La and Zr as constituent metal elements and Nd if necessary, the following mass ratio in terms of oxide:
ZrO ₂ 50-80% by mass;
La ₂ O ₃ 30 to 48 % by mass;
Nd ₂ O _{30 to} 20% by mass;
The total amount of La ₂ O ₃ and Nd ₂ O ₃ is 30 to 50% by mass;
La solid solution zirconia-based composite oxide base material particles contained in
Pd catalyst particles supported on the base material particles and
At least it contains,
The palladium surface area calculated by the carbon monoxide gas pulse adsorption method is 10 to 30 (m ² / Pd_g) .
Three-way catalyst for exhaust gas purification. The three-way catalyst for exhaust gas purification according to claim 1, wherein the Pd catalyst particles are contained in an amount of 0.1 to 10% by mass in terms of metallic palladium. The three-way catalyst for exhaust gas purification according to claim 1 or 2, wherein the base material particles have an average particle diameter D ₅₀ of 1 to 100 μm. The BET specific surface area is 10 to 50 (m ² / g).
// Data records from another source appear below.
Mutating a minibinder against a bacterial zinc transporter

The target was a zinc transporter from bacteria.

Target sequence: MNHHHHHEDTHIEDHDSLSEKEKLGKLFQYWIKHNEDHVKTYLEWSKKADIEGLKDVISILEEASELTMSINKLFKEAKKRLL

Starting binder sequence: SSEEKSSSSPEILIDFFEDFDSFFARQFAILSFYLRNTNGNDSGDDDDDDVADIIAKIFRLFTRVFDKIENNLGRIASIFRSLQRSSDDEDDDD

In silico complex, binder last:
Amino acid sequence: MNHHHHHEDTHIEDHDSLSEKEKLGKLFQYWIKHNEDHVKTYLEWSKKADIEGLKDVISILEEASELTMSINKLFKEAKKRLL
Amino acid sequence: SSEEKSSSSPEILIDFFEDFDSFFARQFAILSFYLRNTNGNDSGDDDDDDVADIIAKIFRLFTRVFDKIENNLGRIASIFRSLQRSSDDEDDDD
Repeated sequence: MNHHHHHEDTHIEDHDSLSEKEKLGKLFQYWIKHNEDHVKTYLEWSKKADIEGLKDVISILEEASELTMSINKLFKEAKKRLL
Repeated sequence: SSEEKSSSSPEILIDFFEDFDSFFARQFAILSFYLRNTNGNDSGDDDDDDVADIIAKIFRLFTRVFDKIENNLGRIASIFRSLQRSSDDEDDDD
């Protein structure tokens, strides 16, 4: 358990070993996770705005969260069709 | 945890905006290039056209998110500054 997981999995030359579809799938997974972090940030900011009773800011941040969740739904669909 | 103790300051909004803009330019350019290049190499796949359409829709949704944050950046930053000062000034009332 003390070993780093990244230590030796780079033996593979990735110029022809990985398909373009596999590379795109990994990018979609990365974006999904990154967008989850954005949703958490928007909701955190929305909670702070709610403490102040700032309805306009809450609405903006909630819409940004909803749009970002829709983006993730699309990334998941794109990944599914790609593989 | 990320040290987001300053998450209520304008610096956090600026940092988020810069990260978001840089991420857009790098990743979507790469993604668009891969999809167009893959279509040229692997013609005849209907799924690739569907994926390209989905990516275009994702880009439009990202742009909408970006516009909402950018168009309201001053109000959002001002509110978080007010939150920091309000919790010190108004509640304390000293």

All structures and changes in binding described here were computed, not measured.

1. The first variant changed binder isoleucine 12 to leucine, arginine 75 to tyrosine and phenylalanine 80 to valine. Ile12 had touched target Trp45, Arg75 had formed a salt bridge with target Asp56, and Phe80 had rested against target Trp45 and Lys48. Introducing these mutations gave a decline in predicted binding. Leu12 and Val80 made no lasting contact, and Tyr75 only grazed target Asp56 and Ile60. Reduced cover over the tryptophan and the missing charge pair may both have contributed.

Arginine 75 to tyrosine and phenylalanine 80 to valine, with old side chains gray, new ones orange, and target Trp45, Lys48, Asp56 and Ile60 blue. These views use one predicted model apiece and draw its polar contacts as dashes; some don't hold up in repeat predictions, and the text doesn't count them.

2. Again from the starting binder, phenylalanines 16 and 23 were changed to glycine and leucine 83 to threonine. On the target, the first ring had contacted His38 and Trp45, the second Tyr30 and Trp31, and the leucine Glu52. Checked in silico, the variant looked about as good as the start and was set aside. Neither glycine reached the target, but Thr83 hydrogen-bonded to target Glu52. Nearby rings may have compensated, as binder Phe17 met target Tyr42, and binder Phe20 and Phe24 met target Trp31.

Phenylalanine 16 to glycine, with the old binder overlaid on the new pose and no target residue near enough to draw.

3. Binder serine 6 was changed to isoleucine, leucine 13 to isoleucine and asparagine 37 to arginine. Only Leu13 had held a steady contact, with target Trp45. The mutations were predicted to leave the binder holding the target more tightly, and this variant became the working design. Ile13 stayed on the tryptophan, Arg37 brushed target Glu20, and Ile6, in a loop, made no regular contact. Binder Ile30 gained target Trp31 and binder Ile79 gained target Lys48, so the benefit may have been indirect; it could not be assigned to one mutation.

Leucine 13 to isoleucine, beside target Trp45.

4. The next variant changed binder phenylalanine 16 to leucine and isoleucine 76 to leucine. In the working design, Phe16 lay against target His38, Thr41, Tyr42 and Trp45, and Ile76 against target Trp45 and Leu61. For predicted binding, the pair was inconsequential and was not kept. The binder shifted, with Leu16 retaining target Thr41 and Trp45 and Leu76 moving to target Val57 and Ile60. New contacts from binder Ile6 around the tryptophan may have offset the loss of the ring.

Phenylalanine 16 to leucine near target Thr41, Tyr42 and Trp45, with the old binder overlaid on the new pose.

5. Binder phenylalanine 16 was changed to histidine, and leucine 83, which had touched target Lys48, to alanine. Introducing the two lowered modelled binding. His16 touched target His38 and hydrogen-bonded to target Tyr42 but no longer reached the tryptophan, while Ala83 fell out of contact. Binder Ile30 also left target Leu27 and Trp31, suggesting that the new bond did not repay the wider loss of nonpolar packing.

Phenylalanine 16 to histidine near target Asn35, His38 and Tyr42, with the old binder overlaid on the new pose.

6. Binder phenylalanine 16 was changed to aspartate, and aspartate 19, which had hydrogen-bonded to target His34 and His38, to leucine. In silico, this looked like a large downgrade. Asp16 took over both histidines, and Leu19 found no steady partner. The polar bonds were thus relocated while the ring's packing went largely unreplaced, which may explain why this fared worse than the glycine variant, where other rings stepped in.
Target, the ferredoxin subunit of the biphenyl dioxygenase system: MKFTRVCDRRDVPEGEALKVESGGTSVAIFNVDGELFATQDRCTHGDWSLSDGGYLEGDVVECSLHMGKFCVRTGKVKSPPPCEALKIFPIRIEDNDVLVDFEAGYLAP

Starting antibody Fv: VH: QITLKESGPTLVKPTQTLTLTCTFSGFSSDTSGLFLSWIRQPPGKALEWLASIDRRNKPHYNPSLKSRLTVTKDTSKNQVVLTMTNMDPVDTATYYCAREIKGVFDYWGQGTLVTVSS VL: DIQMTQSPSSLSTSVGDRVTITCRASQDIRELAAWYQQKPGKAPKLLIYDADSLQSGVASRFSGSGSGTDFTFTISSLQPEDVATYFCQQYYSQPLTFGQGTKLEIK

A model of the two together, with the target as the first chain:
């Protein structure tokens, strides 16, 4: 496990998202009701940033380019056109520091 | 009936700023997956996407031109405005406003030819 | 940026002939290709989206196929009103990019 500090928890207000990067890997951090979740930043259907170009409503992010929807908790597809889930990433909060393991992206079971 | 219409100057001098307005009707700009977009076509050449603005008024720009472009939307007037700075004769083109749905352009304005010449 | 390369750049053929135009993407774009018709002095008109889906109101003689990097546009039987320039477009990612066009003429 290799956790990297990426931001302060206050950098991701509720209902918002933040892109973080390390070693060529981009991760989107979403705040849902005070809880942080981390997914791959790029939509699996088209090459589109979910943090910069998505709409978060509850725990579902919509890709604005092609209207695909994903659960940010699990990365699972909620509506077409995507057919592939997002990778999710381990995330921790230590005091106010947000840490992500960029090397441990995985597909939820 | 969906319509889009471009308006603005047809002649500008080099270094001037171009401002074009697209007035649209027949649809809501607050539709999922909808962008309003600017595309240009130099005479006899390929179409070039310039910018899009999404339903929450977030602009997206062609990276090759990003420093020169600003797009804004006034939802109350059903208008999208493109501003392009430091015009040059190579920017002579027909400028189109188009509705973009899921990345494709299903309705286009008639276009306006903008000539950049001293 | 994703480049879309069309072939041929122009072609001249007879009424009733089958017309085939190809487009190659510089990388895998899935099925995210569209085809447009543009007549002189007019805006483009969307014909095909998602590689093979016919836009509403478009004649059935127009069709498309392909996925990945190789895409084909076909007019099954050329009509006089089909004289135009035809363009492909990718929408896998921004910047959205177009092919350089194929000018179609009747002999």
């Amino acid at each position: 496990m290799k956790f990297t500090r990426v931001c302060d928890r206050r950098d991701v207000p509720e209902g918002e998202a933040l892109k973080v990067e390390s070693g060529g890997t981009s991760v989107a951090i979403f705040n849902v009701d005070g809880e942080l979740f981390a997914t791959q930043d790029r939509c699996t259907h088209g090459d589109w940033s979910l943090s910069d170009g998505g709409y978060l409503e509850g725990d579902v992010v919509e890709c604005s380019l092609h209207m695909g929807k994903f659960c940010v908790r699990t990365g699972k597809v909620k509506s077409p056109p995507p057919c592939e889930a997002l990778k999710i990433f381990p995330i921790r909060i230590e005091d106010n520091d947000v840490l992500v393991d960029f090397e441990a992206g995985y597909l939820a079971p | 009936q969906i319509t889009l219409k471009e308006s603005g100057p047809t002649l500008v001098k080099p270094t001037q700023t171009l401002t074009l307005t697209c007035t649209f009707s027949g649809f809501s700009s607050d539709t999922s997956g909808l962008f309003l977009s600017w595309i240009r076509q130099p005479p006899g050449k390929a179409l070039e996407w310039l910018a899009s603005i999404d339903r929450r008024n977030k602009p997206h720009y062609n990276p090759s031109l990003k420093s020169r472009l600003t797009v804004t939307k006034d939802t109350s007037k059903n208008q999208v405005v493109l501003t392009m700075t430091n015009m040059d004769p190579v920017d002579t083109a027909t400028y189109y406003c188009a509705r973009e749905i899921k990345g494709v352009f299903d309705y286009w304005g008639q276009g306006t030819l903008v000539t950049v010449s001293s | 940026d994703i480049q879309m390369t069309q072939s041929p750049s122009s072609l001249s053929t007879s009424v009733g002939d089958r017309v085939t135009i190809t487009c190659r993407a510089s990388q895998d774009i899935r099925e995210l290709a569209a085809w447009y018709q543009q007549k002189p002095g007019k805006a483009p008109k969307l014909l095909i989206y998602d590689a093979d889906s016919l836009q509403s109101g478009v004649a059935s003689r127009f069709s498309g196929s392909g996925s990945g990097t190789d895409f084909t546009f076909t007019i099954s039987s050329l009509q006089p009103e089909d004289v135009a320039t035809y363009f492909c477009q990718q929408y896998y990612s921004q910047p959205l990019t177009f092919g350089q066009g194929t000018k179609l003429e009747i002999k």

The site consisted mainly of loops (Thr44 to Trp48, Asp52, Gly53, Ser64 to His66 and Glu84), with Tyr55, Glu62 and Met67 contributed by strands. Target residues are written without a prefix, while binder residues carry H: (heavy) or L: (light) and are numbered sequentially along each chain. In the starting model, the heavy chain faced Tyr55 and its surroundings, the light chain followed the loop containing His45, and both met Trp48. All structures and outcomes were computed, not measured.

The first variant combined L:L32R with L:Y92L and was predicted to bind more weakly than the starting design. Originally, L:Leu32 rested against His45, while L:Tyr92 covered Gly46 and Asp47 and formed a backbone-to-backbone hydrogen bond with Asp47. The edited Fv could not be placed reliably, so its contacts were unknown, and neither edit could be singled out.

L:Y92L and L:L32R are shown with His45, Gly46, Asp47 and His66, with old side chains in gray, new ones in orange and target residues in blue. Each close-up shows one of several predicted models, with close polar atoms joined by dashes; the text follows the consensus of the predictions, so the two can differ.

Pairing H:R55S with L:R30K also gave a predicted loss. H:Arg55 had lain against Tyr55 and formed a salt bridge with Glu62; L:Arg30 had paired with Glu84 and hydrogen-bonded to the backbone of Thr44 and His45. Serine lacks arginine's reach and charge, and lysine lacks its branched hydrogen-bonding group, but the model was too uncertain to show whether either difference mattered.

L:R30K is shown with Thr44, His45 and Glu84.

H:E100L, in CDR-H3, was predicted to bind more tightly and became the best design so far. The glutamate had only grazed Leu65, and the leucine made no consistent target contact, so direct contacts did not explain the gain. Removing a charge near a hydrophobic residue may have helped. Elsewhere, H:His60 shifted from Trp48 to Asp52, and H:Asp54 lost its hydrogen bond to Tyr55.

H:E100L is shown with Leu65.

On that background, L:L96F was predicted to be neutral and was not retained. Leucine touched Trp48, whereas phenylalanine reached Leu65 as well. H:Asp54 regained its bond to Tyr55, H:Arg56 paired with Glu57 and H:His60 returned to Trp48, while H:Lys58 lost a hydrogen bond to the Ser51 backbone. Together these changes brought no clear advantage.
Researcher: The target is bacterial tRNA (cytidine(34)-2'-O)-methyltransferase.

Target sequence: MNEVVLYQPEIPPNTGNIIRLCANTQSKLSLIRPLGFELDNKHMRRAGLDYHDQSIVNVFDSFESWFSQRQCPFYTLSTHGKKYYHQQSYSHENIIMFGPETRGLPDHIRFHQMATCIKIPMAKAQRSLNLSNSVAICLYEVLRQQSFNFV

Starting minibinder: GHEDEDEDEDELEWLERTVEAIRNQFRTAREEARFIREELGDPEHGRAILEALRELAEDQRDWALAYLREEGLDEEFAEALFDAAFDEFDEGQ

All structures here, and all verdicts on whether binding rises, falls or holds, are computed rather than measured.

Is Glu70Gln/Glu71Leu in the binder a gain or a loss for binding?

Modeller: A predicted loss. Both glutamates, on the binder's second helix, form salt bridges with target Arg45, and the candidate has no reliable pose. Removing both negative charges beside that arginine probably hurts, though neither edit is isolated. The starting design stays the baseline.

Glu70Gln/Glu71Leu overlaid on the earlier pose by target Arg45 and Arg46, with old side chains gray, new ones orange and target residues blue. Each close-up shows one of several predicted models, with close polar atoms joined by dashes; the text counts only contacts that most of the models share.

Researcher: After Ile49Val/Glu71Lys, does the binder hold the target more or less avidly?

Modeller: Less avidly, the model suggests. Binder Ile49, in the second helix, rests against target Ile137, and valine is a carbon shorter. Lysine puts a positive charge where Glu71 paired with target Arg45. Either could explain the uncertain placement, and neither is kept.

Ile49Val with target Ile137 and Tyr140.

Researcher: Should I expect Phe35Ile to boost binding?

The three-way catalyst for exhaust gas purification according to any one of claims 1 to 3 . La and Zr as constituent metal elements and Nd if necessary, the following mass ratio in terms of oxide:
ZrO ₂ 50-80% by mass;
La ₂ O ₃ 30 to 48 % by mass;
Nd ₂ O _{30 to} 20% by mass;
The total amount of La ₂ O ₃ and Nd ₂ O ₃ is 30 to 50% by mass;
Step of preparing base particle of La solid solution zirconia-based composite oxide contained in
A step of applying an aqueous solution containing at least Pd ions to the surface of the base material particles, and a step of heat-treating or chemically treating the base material particles after treatment to support the Pd catalyst particles on the surface of the base material particles. , Characterized by having at least
A method for producing a three-way catalyst for exhaust gas purification , which has a palladium surface area of 10 to 30 (m ² / Pd_g) calculated by a carbon monoxide gas pulse adsorption method. At least a catalyst carrier, an oxygen storage layer provided on the catalyst carrier, and a catalyst layer provided on the oxygen storage layer are provided.
The catalyst layer contains the three-way catalyst for exhaust gas purification according to any one of claims 1 to 4 .
Catalytic converter for exhaust gas purification.